"Ini cukup mengejutkan kami. Dari 13 Maret hingga 20 April kemarin kami menerima 1.700 respons dari guru maupun siswa terkait PJJ, mereka mengaku kesulitan," kata Komisioner KPAI Bidang Pendidikan, Retno Listyarti dalam Konferensi Video, Senin, 27 April 2020.
Pengaduan dimulai dari jenjang Taman Kanak-Kanak (TK) hingga jenjang SMA/SMK sederajat. Dari keseluruhan pelapor, persoalan di jenjang SMA sangat mendominasi.
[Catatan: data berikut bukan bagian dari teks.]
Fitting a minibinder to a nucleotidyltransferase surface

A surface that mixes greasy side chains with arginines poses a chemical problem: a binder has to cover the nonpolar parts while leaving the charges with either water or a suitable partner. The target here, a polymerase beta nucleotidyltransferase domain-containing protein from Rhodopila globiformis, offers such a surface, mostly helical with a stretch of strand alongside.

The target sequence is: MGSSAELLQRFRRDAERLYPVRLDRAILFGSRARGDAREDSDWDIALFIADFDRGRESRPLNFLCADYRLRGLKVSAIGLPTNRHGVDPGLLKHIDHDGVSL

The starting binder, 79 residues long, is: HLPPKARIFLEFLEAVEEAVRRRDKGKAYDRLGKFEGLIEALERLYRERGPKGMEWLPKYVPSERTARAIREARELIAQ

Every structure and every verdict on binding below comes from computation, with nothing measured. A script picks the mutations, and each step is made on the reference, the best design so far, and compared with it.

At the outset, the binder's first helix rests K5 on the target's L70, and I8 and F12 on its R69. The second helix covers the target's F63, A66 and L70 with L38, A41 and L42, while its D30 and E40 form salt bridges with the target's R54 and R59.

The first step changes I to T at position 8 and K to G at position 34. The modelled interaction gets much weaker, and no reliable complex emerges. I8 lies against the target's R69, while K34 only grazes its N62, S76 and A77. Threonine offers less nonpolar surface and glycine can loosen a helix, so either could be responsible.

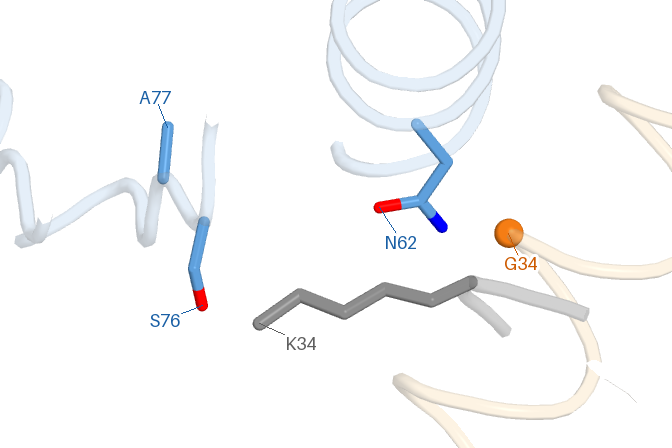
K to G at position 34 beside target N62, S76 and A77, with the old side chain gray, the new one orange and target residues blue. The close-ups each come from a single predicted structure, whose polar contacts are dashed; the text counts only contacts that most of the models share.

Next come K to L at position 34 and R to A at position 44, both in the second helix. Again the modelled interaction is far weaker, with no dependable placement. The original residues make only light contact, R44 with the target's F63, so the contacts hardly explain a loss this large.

"Jenjang SMA sebanyak 50,4 persen, SMK 19,5 persen, MA sebanyak 9,8 persen. Selanjutnya jenjang SMP sebanyak 13,4 persen dan MTS hanya 1,2 persen," lanjut Retno.
Sementara itu pada jenjang SD ditemukan 4,5 persen dan TK sebanyak 1,2 persen kasus. Retno menyampaikan, survei ini dilakukannya untuk mengetahui persepsi siswa tentang pelaksanaan PJJ.
Baca juga: Persatuan Guru NU: Ruh Merdeka Belajar adalah Kemandirian
Kesulitan didominasi oleh keterbatasan alat seperti laptop dan gawai. Kemudian, masalah ekonomi keluarga juga menjadi masalah utama.
"Yang akhirnya mereka tidak bisa membeli paket internet menjadi kendala yang juga muncul di kalangan siswa juga guru," lanjutnya.
Berbanding lurus dengan catatan tersebut, ditemukan 38 persen pekerjaan orang tua siswa merupakan pekerja harian. Pekerja upah harian ini di antaranya supir ojek online (ojol).
"Kelompok ini kalau tidak kerja sehari maka tidak ada pemasukan. Urutan kedua adalah pekerja bulanan sebanyak 22,4 persen," terangnya.
Dalam catatan KPAI, dari 1700 responden terdapat 67,9 persen di antaranya siswa perempuan dan 32,1 persen adalah laki-laki. Aduan berasal dari pulau Jawa, Sumatra, Sulawesi, Kalimantan hingga Bali dan Nusa Tenggara Barat.